PORTLAND, Ore. (AP) - Oregon child welfare officials ignored years of warnings when they moved a 13-year-old boy with a history of abusing younger children into the same foster home as two young girls, according to a lawsuit against the Department of Human Services.
New court documents say case workers labeled the boy a “risk” and wrote that they planned to move the girls, then 5 and 7, out as soon as possible, The Oregonian/OregonLive reported .
Yet the lawsuit contends they remained in the home for two months and that the boy repeatedly sexually abused them.
Documents say the abuse came to light in 2017 when the boy admitted it and the girls confirmed what had happened, court records say.
A lawyer sued the Department of Human Services on the girls’ behalf in September, then filed an updated version of the lawsuit this month after the agency turned over its case files.
State lawyers responded to the initial lawsuit by filing court papers that acknowledged they should never have placed the boy in the home.

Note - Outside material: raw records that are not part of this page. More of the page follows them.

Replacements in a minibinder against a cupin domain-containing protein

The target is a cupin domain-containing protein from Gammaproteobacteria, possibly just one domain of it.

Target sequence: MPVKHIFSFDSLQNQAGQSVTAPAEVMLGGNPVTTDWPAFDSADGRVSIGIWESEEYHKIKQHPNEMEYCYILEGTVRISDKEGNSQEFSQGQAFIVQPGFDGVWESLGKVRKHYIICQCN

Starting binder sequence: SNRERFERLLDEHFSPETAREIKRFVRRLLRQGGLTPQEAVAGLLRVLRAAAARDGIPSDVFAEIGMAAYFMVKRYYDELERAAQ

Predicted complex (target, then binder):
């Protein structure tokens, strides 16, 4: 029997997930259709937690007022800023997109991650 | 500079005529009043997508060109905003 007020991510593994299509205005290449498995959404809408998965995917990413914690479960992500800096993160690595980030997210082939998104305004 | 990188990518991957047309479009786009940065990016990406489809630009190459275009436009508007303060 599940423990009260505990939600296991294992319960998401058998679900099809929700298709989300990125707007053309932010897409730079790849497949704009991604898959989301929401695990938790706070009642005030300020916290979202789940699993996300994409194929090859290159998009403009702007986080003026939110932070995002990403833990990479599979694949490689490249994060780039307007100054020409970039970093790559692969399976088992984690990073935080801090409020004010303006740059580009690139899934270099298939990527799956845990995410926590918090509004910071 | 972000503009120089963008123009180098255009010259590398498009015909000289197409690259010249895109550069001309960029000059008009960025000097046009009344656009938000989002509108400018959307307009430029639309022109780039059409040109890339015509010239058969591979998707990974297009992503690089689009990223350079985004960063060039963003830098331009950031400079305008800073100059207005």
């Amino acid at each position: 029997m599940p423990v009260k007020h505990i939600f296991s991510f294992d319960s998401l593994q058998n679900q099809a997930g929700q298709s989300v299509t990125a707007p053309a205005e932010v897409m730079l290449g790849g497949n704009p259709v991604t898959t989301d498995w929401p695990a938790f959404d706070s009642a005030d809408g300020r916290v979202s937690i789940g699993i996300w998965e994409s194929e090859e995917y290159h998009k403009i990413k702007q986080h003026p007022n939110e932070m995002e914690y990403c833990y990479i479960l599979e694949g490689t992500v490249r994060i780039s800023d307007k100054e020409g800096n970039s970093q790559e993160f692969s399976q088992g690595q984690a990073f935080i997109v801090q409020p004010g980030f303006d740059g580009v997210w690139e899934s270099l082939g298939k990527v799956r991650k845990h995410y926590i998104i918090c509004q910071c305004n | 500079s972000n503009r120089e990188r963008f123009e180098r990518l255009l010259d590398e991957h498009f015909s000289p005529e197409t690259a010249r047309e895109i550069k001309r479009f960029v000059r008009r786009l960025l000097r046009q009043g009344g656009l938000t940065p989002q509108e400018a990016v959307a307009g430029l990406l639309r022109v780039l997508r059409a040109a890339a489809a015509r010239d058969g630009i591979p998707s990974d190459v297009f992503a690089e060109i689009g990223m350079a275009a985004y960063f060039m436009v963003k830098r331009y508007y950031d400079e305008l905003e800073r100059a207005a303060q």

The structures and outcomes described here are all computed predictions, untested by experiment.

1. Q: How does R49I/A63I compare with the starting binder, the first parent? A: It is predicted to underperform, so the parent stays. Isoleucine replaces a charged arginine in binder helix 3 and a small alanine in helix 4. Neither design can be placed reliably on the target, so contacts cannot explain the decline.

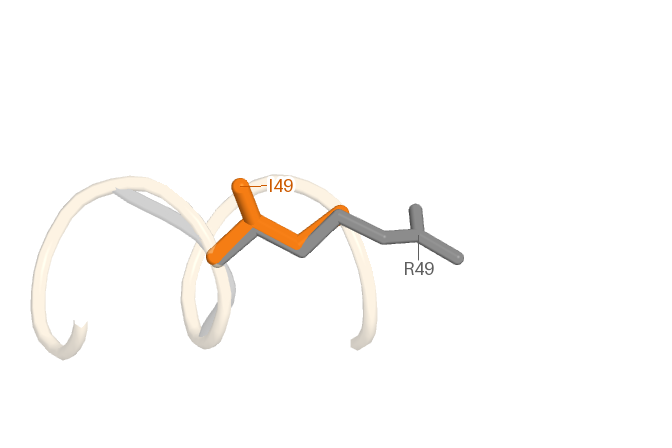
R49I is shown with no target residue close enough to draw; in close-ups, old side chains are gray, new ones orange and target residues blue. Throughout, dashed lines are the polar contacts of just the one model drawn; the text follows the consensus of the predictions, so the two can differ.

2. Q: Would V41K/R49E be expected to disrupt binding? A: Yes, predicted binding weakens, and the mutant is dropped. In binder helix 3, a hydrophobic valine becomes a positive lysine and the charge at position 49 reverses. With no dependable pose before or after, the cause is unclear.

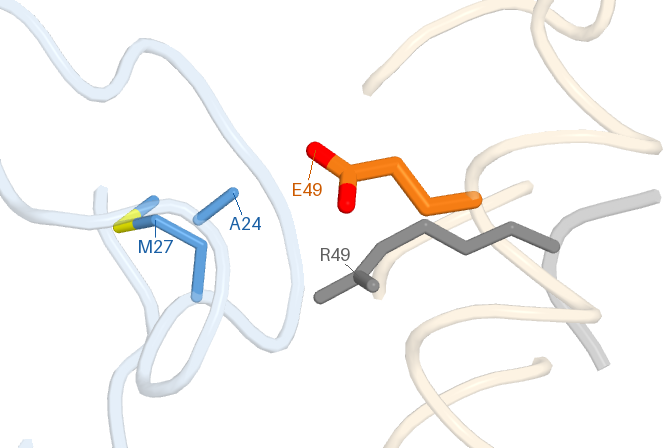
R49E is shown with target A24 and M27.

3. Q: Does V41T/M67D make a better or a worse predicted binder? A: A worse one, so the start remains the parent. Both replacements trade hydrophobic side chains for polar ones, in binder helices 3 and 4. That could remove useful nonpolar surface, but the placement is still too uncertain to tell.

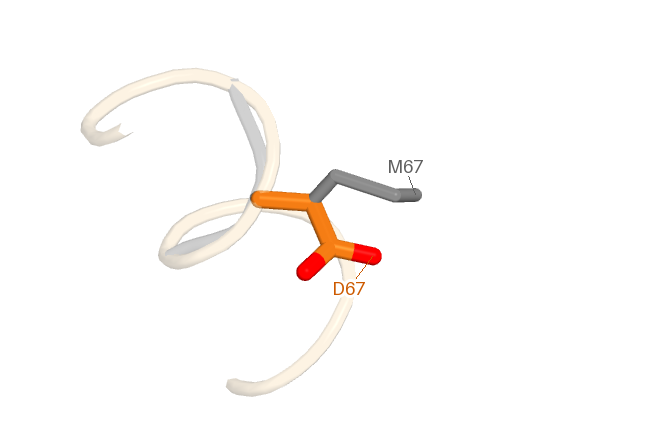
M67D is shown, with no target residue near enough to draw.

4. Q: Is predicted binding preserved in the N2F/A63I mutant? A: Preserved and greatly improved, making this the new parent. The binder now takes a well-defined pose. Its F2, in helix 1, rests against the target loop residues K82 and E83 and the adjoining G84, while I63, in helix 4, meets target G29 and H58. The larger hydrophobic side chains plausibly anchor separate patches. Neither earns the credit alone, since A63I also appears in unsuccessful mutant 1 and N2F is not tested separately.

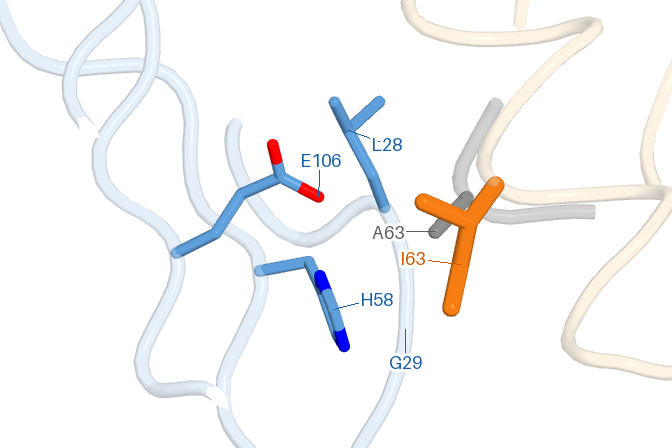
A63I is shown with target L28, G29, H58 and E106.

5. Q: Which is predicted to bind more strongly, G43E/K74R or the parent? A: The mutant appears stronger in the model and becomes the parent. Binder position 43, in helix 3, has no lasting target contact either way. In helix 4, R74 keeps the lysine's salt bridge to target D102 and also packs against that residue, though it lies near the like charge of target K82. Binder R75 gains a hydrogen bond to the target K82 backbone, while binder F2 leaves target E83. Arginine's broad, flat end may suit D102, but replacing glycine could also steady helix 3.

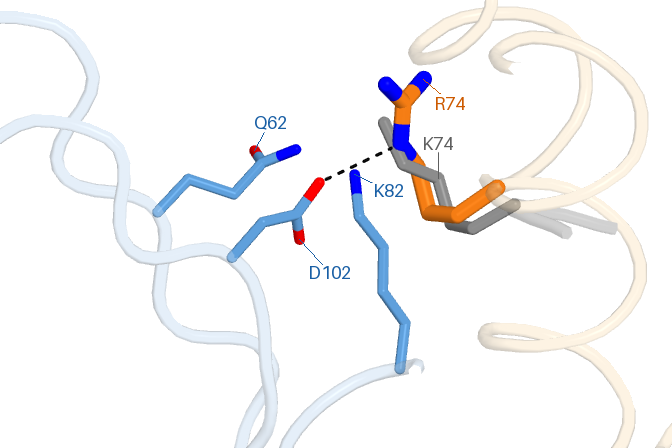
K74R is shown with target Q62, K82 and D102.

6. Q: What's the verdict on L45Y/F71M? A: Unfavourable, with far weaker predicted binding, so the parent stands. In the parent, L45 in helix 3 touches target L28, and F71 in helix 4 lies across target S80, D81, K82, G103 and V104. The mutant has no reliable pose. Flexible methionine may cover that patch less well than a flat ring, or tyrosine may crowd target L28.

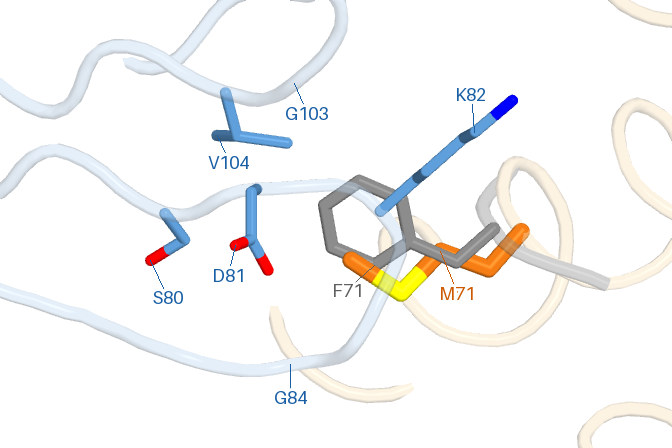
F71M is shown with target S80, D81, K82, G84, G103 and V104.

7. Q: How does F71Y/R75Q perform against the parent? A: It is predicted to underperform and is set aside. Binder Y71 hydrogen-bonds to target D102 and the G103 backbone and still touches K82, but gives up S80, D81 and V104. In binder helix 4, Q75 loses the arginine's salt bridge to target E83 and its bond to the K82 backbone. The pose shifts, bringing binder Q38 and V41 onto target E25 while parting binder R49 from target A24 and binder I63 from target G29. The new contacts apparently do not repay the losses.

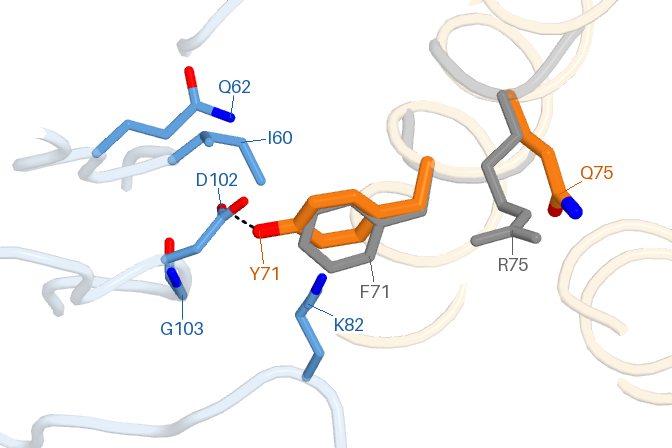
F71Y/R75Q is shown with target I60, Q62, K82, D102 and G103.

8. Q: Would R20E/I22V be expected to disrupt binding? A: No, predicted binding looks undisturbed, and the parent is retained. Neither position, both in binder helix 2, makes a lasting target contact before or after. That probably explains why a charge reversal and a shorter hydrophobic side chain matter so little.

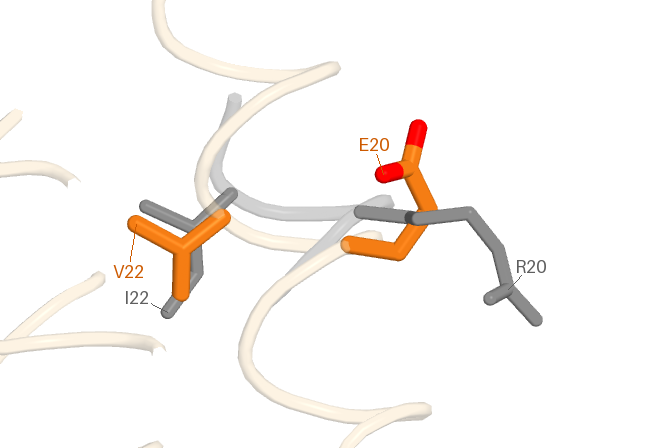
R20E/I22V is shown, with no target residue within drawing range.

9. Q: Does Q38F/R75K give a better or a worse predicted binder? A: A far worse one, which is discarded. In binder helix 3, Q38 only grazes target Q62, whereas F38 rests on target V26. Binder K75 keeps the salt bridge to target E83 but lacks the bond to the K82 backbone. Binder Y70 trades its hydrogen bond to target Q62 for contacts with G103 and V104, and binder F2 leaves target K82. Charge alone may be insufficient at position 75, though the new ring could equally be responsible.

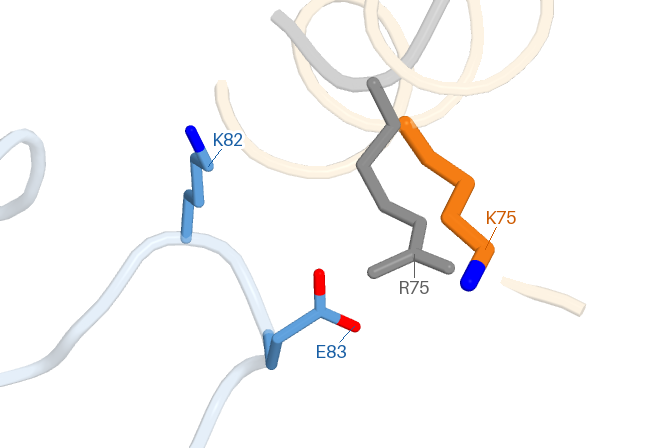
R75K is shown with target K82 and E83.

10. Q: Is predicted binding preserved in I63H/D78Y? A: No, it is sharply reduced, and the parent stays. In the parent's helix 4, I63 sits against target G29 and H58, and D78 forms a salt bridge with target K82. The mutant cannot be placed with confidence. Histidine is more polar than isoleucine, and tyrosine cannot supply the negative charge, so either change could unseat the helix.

The new filing lists dozens of concerning reports made to the state about the boy’s increasingly aggressive sexual behavior, starting when he was 5. Teachers could not leave him alone with other children, and his caregivers agreed to put an alarm on his door to prevent him from entering his sisters’ room at night. Before his eighth birthday, he had an “extensive history of touching other children,” according to a Department of Human Services report cited in the lawsuit.
The lawsuit says state workers nevertheless neglected to warn the foster parents when they placed him in the same home as the girls in October 2014.
The lawsuit seeks $24.3 million in damages for the girls, based on a state law that increases damages to particularly vulnerable victims.
“This is an especially egregious example where DHS is supposed to safeguard children, and, in this case, they put them in more danger,” said Paul Galm, the Beaverton attorney who represents the girls, who remain in foster care.
Oregon’s child welfare agency has received increasing criticism for failing to solve problems that have left foster children in harm’s way. The department faces several lawsuits collectively seeking tens of millions of dollars on behalf of children killed or hurt in foster care or after case workers investigated reports of abuse.